How an Empty Dessert Plate Inspired the Frisbee

Stacy Conradt
English actress Jenny Hanley shows off her Frisbee skills in 1971.
English actress Jenny Hanley shows off her Frisbee skills in 1971. / Dove/Daily Express/Hulton Archive via Getty Images

Back in 1937, 17-year-old Fred Morrison and his girlfriend, Lucile Nay, were keeping themselves entertained during a family picnic by throwing the lid to a popcorn tin back and forth. They had such a blast that they started experimenting with other options to see if they could improve upon their game. Morrison raided his mom’s stash of pie tins and discovered that they held up much better than the flimsy popcorn lid. It was this disc the duo was tossing around on a beach when a spectator observed how much fun they were having; he offered them a quarter for their pie tin. The tin had only cost a nickel brand new, so Morrison readily agreed and began selling Flyin’ Cake Pans on California beaches shortly thereafter.

Fast forward 10 years. Through his tenure as a fighter-bomber pilot in WWII, Morrison continued to think about improving the design of the flying discs he and Nay (now his wife) had loved so much. He tinkered with it until he developed a model the flew better because of its sloped edge, which is still known today as Morrison’s slope. Trying to capitalize on the UFO craze, he stamped the names of the planets around the edge of the disc and started calling the toy the Pluto Platter.

Flying discs 101

Walter Frederick Morrison promoting his Pluto Platters, forerunner of the Frisbee.
Walter Frederick Morrison promoting his Pluto Platters, forerunner of the Frisbee. / Connecticut State Library, Wikimedia Commons // Public Domain

You wouldn’t think flying discs require much explanation, but those early models had instructions printed on the underside, just in case people didn’t know how to handle the toy: “Play catch. Invent games. To fly, flip away backhand. Flat flip flies straight. Tilted flip curves. Experiment!”

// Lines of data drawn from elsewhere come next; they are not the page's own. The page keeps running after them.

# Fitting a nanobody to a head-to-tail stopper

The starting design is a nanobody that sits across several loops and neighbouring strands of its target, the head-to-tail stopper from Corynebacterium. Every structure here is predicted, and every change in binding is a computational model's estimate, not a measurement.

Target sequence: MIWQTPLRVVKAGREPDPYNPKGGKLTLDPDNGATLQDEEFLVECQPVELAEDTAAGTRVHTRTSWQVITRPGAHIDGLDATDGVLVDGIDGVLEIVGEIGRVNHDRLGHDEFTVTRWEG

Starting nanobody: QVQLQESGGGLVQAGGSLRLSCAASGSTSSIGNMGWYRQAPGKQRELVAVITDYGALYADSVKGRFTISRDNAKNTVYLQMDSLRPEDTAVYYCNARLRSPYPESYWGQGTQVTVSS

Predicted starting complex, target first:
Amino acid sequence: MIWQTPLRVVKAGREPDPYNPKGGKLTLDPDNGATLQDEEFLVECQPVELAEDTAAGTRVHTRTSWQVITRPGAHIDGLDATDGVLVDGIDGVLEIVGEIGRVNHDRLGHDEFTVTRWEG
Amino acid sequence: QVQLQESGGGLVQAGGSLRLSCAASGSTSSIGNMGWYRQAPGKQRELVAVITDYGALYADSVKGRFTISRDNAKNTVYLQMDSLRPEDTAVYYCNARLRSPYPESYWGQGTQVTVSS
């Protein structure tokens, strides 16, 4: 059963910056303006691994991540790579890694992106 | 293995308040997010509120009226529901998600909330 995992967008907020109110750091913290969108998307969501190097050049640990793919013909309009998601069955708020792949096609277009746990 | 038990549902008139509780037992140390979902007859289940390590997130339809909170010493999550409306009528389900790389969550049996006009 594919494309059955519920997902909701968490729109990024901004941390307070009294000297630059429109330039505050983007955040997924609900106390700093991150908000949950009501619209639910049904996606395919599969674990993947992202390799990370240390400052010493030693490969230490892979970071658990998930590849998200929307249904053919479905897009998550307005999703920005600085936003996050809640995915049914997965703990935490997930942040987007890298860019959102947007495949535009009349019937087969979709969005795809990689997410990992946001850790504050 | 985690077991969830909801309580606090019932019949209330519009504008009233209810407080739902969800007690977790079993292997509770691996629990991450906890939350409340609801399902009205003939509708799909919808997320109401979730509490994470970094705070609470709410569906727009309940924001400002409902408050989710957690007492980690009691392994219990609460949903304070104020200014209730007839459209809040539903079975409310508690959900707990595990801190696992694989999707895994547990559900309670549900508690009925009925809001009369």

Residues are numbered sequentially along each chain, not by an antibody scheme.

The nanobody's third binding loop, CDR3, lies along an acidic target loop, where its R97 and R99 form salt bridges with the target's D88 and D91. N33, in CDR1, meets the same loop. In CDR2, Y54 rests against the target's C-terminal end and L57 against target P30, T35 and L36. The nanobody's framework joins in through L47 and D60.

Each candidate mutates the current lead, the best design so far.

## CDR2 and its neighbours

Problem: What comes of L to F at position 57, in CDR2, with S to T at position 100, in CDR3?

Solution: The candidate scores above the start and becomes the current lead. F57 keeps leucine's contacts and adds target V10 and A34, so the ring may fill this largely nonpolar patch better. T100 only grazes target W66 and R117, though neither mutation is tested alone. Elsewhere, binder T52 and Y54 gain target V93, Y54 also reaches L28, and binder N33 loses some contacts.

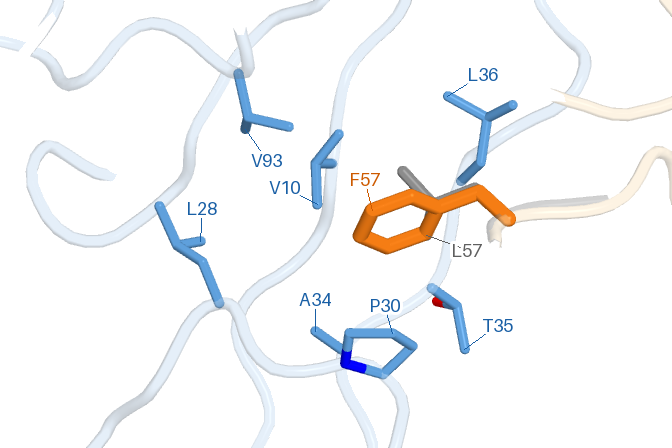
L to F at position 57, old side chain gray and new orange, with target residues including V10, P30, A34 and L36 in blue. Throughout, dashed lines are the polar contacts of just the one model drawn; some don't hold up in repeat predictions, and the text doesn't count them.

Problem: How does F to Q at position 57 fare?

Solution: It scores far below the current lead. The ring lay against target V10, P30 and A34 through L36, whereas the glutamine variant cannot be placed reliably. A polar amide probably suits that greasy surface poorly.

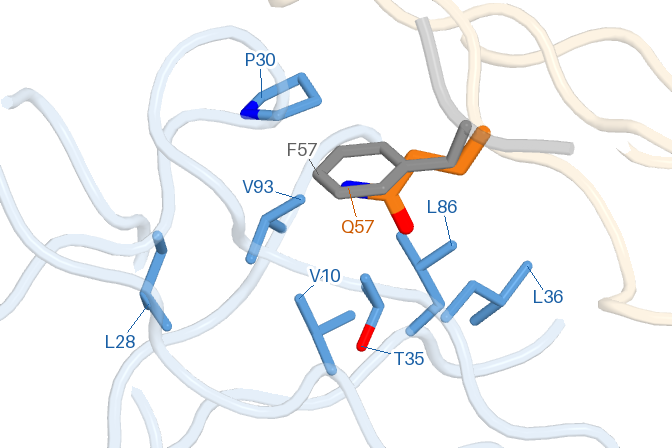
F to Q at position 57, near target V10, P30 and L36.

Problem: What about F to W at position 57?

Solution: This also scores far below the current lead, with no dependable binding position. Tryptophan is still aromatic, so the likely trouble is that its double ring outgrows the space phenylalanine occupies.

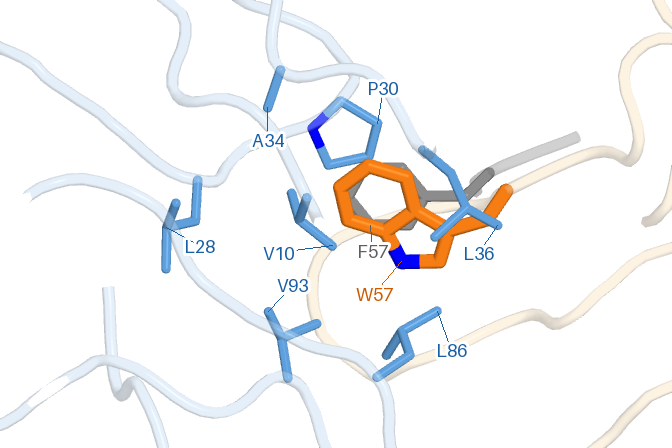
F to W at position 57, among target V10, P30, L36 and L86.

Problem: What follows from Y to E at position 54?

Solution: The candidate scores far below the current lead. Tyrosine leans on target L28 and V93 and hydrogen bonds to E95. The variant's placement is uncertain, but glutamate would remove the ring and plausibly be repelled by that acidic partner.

By 1957, Morrison had racked up enough Pluto Platter sales to attract the attention of fledgling toy company Wham-O. After buying the rights, Wham-O rebranded the disc “Frisbee” after the Frisbie Pie Company. You see, students at Yale had picked up on the idea of tossing a tin back and forth and were using the local company’s pie receptacles in their games. In fact, it may have been the Yalies who put the Frisbie Pie Company out of business—when they started using pie tins for sport, the company complained that they had suffered a loss of at least 5000 reusable pie plates. Frisbie closed its doors shortly after the Frisbee discs came out in 1958, but as you’ve probably noticed, Frisbees are still going strong. (And in 2016, Connecticut's Dan O'Connor—a Frisbee aficionado, historian, and pie lover—relaunched the Frisbie Pie Company using its original recipes.)

Since then, Wham-O has sold somewhere in the neighborhood of 300 million discs—not too shabby for a pastime invented from an empty dessert plate.

A version of this story ran in 2011; it has been updated for 2022.